There is a quiet, defiant joy in seeing Fela honoured and celebrated in the very lifetime of his traducers. Many of his contemporaries—those who set his home ablaze, who hounded his mother to her death, who beat, tortured, jailed him, and systematically stripped him of his rights—are still alive to witness this moment. History, patient and unforgiving, has rendered its verdict.

They tried to silence him. They could not.
They tried to break him. They only amplified his voice.

What unfolds before us is larger than music or medals. It is a lesson written in the long ink of time. Power is loud, but truth is stubborn. Violence can interrupt a life, but it cannot kill an idea whose time has come. The tools of repression age badly; the courage of resistance ripens with the years.

Those who rule by fear often mistake the present for permanence. They believe the prisons they build will last forever, that the songs they ban will vanish, that the voices they crush will be forgotten.

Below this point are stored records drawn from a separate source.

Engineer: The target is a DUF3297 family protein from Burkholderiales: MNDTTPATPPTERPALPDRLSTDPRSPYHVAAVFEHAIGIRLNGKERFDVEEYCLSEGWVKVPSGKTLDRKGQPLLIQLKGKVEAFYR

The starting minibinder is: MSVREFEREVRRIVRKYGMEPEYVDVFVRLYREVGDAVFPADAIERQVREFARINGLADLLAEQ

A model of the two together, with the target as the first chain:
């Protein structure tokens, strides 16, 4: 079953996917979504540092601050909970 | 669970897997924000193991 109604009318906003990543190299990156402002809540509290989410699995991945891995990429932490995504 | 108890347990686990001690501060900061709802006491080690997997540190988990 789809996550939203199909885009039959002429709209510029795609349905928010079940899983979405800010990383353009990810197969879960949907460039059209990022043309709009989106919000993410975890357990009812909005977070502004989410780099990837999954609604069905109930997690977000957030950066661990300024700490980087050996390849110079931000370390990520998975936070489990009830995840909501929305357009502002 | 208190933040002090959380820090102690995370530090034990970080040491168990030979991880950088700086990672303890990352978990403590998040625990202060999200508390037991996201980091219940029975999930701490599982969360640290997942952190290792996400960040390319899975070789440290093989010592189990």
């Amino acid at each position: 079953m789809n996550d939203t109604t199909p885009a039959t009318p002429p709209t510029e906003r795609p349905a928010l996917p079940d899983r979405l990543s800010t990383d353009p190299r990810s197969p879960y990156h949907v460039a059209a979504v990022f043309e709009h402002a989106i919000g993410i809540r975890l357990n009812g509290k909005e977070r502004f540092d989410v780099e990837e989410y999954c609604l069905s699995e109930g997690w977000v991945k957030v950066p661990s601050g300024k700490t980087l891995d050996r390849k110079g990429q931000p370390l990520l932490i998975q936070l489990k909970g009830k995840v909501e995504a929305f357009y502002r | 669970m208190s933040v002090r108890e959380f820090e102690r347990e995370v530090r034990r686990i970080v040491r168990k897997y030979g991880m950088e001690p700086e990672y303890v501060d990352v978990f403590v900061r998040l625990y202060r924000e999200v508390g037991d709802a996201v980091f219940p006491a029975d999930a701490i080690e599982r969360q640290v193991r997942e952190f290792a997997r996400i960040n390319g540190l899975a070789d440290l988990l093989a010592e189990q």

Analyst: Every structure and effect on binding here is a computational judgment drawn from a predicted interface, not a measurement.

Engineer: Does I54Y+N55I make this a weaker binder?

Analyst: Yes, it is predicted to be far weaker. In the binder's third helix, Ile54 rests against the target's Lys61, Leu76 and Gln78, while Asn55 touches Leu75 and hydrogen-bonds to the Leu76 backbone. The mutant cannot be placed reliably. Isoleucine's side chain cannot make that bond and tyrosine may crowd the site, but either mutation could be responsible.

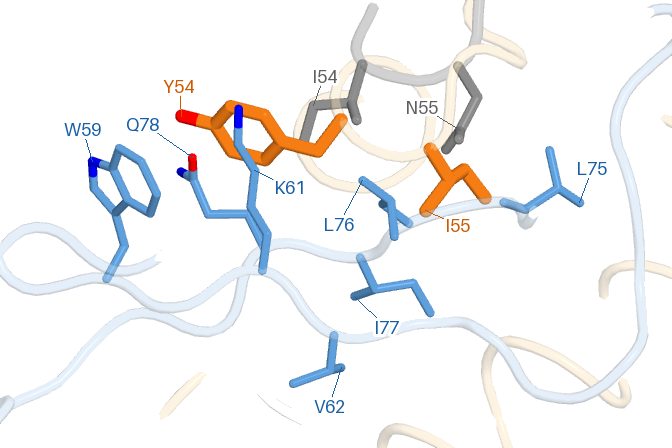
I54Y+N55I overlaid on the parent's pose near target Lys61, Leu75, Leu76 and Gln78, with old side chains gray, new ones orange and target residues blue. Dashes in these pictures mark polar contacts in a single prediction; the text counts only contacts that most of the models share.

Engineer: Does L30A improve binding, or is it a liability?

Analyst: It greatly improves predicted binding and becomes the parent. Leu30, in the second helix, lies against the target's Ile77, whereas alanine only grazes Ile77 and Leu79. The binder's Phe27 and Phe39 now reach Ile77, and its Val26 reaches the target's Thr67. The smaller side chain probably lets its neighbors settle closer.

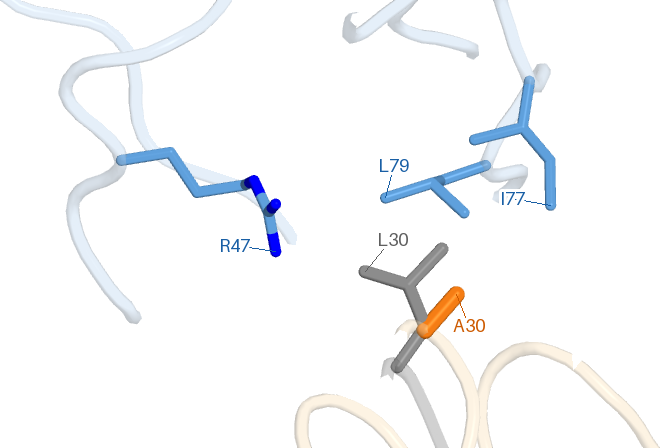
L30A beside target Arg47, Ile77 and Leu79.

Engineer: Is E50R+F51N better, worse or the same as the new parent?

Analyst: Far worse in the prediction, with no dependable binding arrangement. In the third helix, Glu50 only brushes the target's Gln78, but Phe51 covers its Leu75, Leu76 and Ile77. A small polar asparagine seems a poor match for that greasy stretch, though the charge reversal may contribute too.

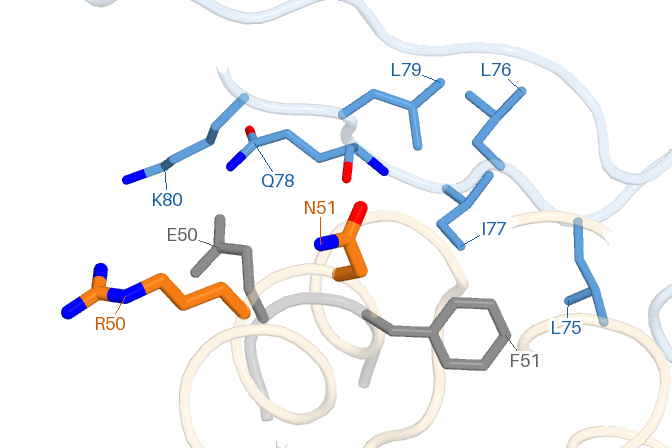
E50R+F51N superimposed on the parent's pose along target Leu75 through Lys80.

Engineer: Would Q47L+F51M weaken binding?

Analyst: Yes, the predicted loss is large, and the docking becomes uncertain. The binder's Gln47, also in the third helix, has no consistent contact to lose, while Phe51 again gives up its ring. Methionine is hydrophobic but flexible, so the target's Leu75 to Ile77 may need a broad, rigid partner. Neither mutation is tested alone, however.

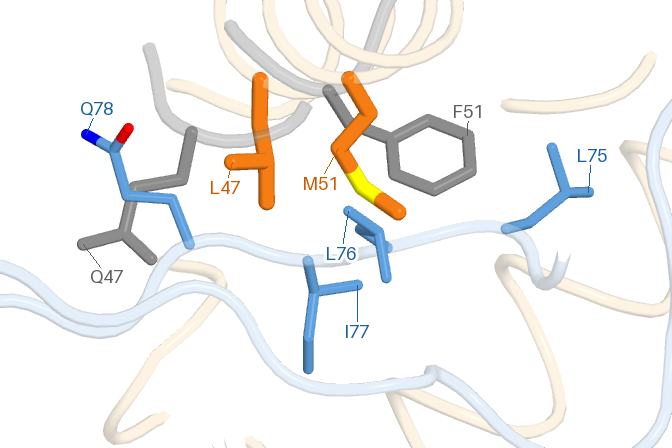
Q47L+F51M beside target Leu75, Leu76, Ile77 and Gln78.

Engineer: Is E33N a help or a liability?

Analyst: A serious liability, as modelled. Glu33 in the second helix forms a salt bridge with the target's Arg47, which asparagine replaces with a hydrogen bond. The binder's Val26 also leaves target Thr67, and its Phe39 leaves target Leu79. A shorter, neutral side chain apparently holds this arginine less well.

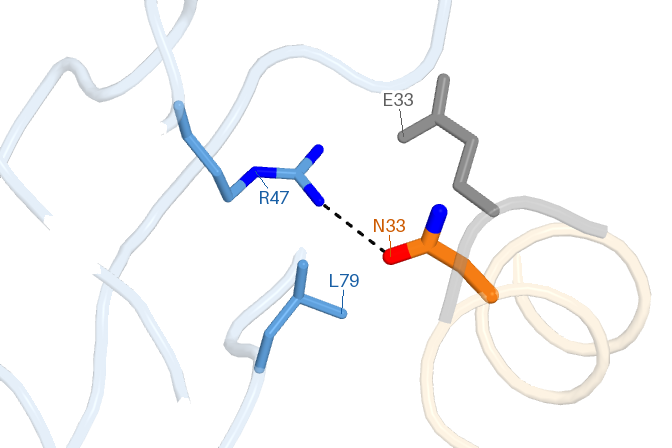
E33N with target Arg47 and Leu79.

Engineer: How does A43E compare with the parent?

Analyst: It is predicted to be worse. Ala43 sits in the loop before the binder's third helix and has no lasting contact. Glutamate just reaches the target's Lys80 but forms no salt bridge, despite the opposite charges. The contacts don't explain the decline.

They are always wrong. History watches quietly. It records meticulously. And when it finally speaks, it speaks without appeal.

Today, even in death, Fela stands vindicated. His persecutors endure only as footnotes to his greatness, while his name is sung across continents, his truth remembered, his spirit crowned. No victory is sweeter than this—when the oppressed outlives the power of his oppressors, and justice, though delayed, finally finds its voice.

Let this be both warning and consolation. Power fades. Truth endures. Tyrants may win moments, but resisters win time. And in the end, time remains the only judge that never takes bribes.